DOI: 10.3390/ani14060877 ISSN: 2076-2615

From Microscale Interactions to Macroscale Patterns in Copepod–Crinoid Symbiosis

Oksana A. Korzhavina, Natalia V. Gubareva, Andrey V. Kitashov, Temir A. Britayev, Viatcheslav N. Ivanenko
  • General Veterinary
  • Animal Science and Zoology

Crinoids (Echinodermata) exhibit unique morphological and behavioral characteristics that facilitate a wide range of symbiotic relationships with diverse organisms. Our comprehension of their interactions with microscopic copepod crustaceans is, however, still in a nascent and fragmented state. Here, we review and discuss the 166 literature records to date in which a total of 39 copepod species in 6 families have been reported in association with 33 species of the crinoid order Comatulida. Many of these associations have been reported just once.
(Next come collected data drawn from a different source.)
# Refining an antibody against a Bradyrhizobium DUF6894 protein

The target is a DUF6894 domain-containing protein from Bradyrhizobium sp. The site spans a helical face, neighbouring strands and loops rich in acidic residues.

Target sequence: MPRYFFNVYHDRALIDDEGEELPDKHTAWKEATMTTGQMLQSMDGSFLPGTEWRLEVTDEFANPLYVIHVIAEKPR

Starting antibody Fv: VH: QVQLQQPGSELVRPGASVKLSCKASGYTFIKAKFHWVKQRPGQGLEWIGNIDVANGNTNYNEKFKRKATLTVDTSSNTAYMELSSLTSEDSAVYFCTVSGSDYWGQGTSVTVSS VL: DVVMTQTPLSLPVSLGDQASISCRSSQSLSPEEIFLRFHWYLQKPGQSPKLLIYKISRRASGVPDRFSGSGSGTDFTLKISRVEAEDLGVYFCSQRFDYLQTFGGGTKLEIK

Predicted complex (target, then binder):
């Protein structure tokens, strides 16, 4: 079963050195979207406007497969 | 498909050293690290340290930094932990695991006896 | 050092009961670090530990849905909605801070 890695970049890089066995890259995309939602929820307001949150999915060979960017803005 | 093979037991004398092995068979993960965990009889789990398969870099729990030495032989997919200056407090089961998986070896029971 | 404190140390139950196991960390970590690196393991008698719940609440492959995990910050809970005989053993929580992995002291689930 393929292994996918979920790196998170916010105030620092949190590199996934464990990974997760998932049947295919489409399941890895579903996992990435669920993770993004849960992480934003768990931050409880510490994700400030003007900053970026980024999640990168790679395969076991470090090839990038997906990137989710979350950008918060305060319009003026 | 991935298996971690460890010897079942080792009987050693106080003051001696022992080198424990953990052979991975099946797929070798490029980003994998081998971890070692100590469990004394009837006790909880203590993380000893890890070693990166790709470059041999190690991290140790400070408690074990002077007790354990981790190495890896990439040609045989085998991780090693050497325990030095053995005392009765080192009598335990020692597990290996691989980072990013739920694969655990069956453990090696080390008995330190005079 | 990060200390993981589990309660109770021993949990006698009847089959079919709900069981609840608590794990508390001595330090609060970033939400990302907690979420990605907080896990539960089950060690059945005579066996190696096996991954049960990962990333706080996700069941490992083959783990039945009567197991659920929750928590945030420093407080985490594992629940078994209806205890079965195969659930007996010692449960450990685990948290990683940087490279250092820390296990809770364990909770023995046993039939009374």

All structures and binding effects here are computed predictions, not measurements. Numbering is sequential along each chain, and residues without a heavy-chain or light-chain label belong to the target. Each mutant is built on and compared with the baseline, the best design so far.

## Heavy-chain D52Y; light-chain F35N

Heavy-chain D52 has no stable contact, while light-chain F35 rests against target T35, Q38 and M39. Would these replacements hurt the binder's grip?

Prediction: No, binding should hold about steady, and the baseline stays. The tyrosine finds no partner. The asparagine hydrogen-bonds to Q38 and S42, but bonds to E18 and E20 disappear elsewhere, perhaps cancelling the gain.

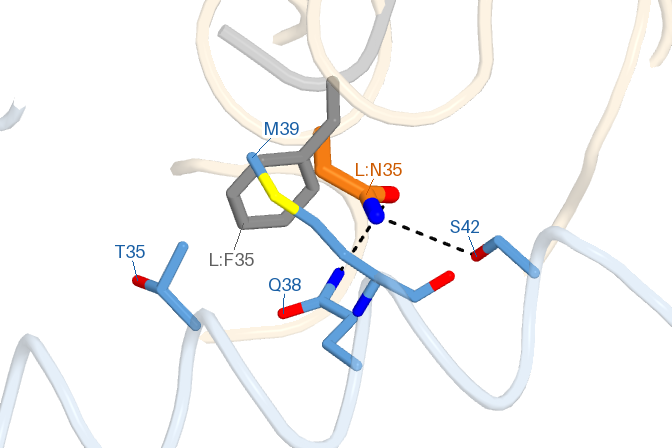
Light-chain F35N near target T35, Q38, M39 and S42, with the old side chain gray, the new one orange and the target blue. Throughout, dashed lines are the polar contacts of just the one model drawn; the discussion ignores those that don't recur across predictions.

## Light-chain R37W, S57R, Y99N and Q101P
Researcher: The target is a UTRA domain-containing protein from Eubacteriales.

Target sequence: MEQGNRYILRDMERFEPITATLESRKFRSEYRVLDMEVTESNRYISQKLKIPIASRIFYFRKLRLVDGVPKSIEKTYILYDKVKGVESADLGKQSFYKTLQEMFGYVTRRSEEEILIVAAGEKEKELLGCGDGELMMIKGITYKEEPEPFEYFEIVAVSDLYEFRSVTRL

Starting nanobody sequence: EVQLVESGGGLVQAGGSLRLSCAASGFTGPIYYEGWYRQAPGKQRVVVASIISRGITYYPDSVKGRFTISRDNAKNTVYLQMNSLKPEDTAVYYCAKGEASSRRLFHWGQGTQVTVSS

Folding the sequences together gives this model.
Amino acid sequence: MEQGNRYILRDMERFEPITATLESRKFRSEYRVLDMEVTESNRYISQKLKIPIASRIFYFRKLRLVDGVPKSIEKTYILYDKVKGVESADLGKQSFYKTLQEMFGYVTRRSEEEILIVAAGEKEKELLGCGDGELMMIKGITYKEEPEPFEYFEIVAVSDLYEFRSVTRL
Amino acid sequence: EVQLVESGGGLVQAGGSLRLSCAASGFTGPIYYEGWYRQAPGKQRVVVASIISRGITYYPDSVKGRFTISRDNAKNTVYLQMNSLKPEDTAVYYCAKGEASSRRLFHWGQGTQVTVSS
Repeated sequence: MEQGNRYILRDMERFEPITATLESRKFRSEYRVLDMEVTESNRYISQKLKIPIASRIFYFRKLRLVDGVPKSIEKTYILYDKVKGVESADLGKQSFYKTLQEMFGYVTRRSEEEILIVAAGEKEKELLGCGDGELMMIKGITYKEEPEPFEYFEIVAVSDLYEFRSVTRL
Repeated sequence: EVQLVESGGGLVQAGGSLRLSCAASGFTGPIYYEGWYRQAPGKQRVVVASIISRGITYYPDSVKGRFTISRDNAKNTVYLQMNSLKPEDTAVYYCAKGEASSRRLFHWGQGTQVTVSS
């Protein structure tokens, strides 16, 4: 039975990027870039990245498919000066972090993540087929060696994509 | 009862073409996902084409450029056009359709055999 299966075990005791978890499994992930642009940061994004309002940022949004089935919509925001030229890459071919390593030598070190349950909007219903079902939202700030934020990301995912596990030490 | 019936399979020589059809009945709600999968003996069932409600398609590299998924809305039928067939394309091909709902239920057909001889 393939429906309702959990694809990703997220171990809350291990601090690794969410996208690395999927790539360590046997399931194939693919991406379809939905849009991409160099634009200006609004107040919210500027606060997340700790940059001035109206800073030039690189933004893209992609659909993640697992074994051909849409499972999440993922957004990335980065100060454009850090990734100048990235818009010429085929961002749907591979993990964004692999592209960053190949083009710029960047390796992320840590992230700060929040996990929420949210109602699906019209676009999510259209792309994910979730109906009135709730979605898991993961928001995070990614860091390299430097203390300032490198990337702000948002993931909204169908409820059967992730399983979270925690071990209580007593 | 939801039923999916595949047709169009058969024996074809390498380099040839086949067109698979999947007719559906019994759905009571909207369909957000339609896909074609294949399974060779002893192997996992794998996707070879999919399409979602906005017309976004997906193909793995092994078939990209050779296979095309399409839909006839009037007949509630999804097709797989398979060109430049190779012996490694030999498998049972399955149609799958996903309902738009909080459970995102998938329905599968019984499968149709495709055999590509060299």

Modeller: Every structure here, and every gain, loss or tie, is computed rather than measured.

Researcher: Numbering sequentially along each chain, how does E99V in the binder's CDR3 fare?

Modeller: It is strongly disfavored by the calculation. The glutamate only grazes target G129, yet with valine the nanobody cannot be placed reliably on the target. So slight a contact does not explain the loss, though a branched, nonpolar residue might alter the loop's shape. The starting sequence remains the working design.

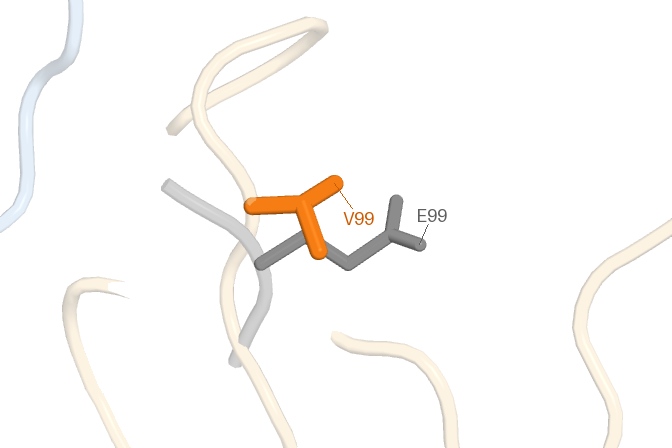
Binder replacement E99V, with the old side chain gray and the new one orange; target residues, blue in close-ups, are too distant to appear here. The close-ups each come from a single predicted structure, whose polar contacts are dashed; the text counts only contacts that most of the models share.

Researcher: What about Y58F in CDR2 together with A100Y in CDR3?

The respective localities cover 5 of the World Ocean’s 12 ecoregions, with a notable concentration of both host and symbiont diversity in the Central and Western Indo-Pacific. In contrast, the documentation of copepod–crinoid associations in the Atlantic appears markedly limited. Copepods have been found predominantly in ectosymbiotic relationships with crinoids, with a lower incidence of endosymbiosis. Copepods of the genera Collocheres Canu, 1893 and Pseudanthessius Claus, 1889 are particularly prominent in the list, and the comatulid family Comatulidae displays the most diverse assortment of copepod associations. The current scope of knowledge encompasses a mere 5% of the potential crinoid host diversity, underscoring the need for more extensive research in this area.